Sullivan J held that Miss Edmonds was a worker. The chambers appealed.

==Judgment==
Lord Bingham CJ, Pill LJ and Hale LJ held that the pupil was neither an apprentice nor a worker because of an absence of commitment to serve. He emphasised that at the end of the long procedure leading up to pupillage it would be surprising if there were no intention for a contract at all. The argument that there was no consideration, was better, but on balance pupils do provide consideration by agreeing to enter into a close, important and potentially very productive relationship. So there was a contract, but it was not argued that this was a contract of employment or service, but one of apprenticeship. As Blackburn J in The Parish of St Pancras Middlesex v The Parish of Clapham, Surrey (1860) 2 El & El 742, 754, "I have always thought that by 'apprentice' is meant one who gives his services in order to be taught." All the materials regarding the duties of pupillage imposed no duty to do anything not conducive to her own training and development.
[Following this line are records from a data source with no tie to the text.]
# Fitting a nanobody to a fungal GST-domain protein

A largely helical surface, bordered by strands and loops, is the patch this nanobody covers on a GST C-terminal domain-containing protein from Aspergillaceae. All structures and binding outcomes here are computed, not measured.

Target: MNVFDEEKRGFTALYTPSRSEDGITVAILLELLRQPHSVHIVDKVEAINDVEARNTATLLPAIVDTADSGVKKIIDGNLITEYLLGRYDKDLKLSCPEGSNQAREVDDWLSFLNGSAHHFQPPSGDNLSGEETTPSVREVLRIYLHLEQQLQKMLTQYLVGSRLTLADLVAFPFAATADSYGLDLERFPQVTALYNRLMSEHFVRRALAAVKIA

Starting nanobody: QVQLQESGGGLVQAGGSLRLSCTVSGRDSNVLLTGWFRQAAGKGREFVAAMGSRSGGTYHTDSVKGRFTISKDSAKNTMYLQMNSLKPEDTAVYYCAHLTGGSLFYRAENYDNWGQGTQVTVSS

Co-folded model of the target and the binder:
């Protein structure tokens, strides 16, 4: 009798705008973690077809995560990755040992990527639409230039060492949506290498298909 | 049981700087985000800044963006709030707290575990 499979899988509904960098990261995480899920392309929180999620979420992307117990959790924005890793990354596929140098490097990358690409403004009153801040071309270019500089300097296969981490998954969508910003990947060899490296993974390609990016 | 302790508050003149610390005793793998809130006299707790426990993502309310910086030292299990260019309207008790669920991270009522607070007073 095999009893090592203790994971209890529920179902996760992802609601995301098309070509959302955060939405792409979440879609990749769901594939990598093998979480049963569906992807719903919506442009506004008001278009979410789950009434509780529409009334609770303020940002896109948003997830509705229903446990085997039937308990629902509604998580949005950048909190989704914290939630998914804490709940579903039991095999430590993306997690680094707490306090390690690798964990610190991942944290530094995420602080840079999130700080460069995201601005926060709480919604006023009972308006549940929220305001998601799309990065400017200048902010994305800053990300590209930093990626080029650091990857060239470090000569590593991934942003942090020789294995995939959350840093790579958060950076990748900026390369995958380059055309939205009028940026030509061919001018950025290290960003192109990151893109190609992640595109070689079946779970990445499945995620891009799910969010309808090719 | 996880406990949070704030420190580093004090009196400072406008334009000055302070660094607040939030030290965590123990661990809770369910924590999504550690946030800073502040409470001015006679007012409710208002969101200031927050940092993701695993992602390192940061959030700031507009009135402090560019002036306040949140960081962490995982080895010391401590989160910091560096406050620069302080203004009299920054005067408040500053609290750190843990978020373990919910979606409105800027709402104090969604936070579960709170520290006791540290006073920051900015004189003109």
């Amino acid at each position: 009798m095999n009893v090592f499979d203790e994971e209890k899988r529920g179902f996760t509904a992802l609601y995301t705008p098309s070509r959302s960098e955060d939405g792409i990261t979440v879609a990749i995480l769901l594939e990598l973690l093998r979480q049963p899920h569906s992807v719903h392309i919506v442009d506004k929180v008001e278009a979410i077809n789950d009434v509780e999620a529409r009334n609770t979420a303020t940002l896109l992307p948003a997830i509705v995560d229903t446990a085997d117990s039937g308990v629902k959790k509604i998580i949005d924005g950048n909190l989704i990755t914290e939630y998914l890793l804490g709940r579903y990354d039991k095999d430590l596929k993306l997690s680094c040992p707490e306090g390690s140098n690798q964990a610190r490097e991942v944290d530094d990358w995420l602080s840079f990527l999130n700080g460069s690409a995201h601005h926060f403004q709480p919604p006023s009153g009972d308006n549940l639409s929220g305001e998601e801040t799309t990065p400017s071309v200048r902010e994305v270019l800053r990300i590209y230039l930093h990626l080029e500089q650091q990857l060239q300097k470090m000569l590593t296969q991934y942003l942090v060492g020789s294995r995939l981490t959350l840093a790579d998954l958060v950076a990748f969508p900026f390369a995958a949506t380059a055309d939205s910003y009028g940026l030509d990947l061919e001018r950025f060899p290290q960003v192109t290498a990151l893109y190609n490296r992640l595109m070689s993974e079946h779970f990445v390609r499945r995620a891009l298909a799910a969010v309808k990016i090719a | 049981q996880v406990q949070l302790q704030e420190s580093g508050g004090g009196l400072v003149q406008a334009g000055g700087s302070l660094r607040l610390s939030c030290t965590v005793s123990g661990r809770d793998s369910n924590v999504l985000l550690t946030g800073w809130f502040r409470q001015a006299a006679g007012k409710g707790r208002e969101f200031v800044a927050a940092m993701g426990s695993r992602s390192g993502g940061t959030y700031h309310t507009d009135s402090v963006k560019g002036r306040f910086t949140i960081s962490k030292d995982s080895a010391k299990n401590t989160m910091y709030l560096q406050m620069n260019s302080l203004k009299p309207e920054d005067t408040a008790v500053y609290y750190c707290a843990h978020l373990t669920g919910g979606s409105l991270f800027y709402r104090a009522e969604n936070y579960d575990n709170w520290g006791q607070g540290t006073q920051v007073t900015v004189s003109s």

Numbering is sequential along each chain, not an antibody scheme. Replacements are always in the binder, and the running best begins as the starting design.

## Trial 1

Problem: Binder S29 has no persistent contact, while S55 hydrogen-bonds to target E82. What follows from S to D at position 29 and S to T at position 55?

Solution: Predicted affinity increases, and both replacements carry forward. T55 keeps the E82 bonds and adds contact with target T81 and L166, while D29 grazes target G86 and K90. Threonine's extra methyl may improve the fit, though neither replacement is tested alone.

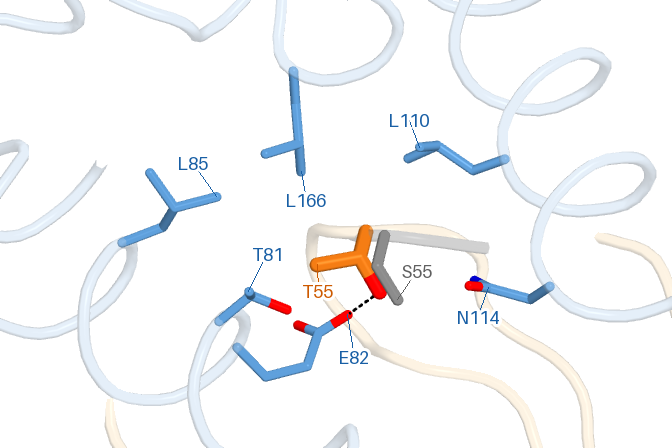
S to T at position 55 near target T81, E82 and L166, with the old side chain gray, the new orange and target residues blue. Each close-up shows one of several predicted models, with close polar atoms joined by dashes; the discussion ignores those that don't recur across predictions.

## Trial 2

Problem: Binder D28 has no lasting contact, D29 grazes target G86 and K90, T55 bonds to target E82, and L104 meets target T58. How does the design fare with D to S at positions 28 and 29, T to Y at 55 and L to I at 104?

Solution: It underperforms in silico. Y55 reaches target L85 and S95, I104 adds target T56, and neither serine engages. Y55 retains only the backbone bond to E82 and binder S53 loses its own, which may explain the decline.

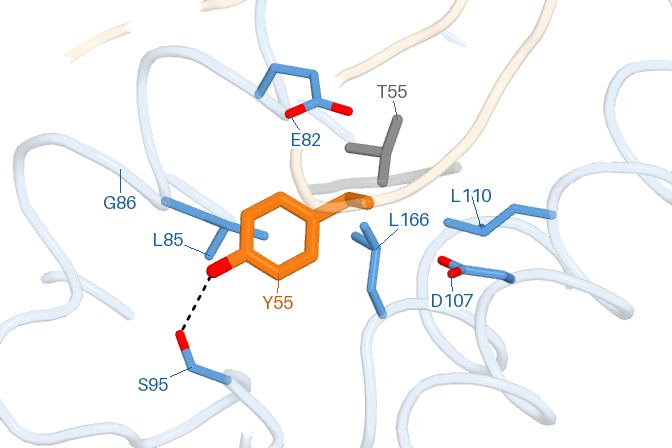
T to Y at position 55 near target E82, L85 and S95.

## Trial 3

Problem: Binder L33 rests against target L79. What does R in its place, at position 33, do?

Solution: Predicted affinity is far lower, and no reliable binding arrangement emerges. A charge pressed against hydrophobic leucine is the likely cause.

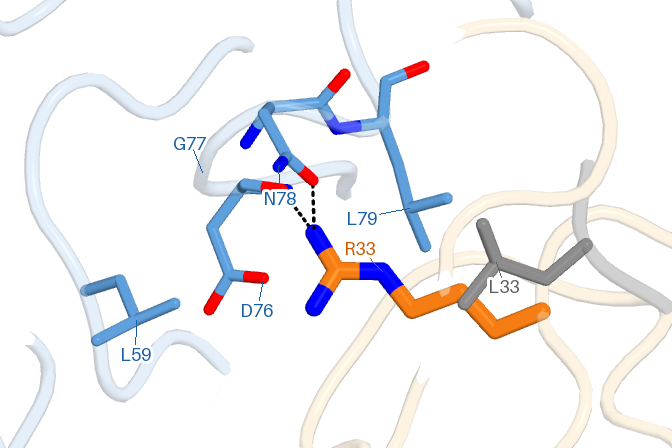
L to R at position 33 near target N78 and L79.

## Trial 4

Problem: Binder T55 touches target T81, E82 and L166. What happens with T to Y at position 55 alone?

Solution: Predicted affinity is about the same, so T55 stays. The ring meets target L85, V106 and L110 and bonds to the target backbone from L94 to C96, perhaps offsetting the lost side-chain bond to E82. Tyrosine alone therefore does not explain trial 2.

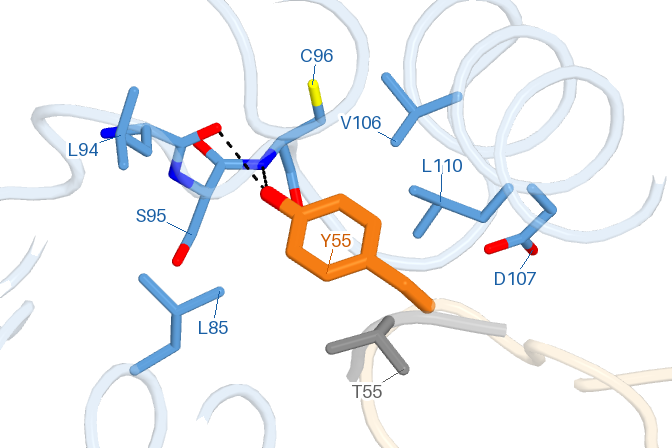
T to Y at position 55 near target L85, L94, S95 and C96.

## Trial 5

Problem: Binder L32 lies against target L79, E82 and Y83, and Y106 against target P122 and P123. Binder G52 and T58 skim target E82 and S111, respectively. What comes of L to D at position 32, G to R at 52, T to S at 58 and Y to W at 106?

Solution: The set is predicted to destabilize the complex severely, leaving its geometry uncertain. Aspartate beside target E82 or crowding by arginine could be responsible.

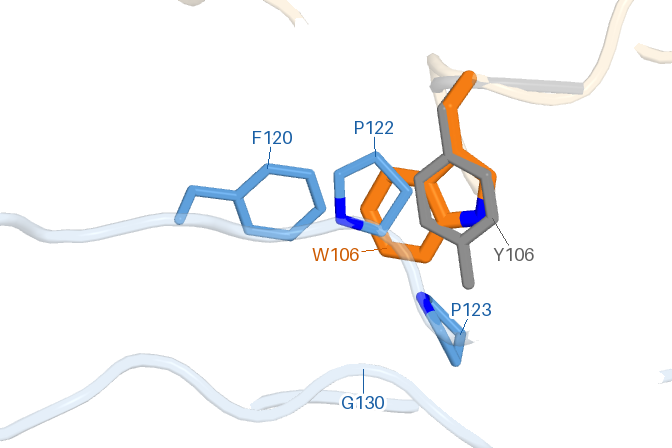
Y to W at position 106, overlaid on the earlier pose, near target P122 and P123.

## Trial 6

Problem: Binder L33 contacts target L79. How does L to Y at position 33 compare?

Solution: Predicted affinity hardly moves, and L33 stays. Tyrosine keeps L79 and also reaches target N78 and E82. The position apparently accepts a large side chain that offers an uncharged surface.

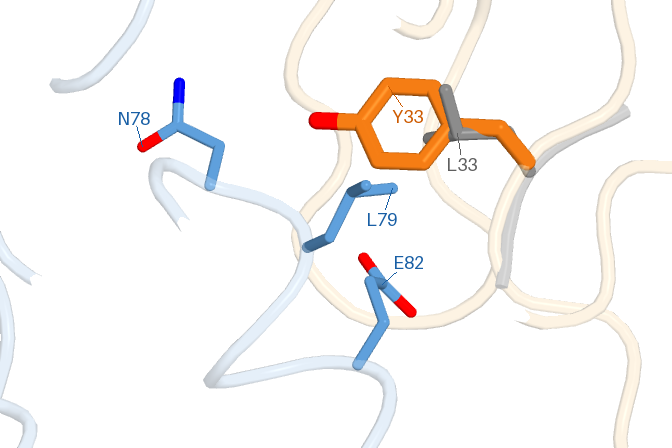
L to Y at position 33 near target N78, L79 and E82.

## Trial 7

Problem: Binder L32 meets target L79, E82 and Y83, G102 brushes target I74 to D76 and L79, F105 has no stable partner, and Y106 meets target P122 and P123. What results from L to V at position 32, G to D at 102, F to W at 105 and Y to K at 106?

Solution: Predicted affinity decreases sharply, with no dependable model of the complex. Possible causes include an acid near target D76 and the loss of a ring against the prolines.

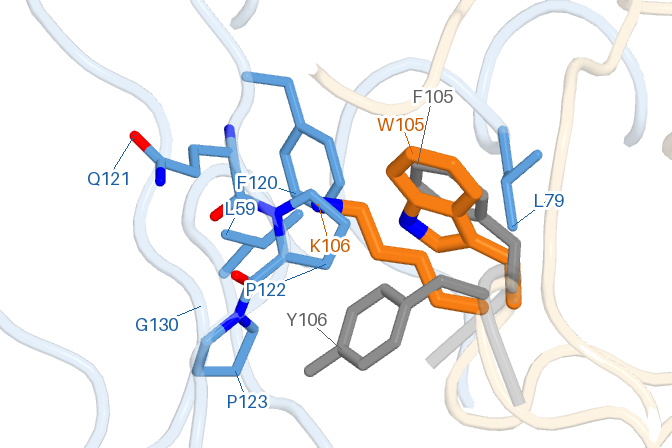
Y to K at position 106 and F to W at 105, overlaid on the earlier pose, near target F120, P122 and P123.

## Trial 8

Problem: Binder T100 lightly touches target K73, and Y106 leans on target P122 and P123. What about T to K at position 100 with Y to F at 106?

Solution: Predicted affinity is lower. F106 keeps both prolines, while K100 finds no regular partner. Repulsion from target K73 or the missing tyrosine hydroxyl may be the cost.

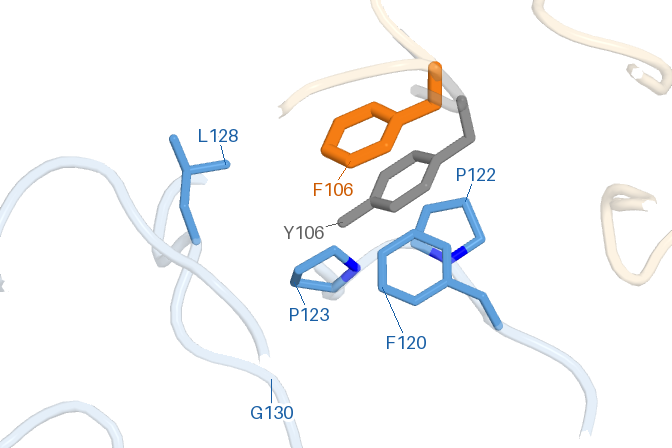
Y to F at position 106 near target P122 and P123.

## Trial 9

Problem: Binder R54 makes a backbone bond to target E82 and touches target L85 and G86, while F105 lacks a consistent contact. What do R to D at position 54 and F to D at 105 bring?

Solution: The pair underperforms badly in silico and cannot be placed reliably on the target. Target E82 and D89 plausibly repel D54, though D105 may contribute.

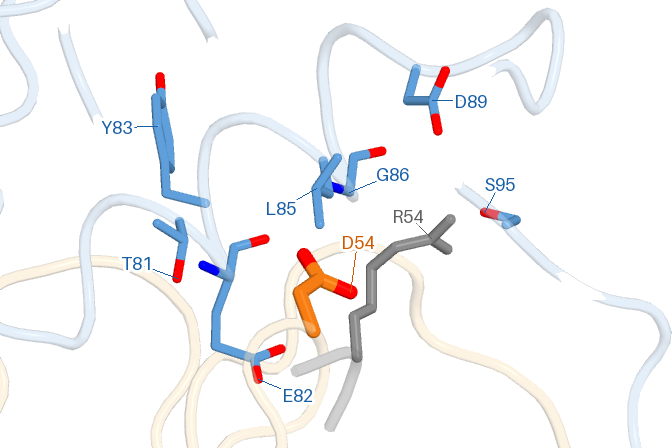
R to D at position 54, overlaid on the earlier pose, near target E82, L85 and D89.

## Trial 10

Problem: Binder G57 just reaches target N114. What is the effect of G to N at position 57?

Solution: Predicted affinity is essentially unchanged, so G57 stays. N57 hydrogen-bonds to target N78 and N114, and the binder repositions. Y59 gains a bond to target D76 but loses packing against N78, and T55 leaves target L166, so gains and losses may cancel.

Because a pupil master could not withhold a practising certificate on any ground not directly related to the pupil's training, and since, unlike an apprentice, a pupil in general received no payment, there was no contract of apprenticeship, or employment within NMWA 1998 s 54(2), and she was not a worker under s 54(3).

The object of the National Minimum Wage Act 1998 was not, as we understand, to enlarge the categories of those entitled to be paid wages but to ensure that those entitled to be paid wages are not paid at anything less than a specified minimum level. ... It makes no difference that, if the pupil defaulted, the chambers would be most unlikely to sue; the same is true if an employer engages a junior employee under an employment contract which is undoubtedly binding, and the employee fails to turn up on the appointed day.

==Significance==
Subsequently the Bar Council agreed to regulate the funding of pupillage, setting a minimum pupillage award of £10,000 a year, which at the time matched the minimum wage. This has since been increased to £12,000. As of January 2020, the rates are £18,866 in London and £16,322 elsewhere.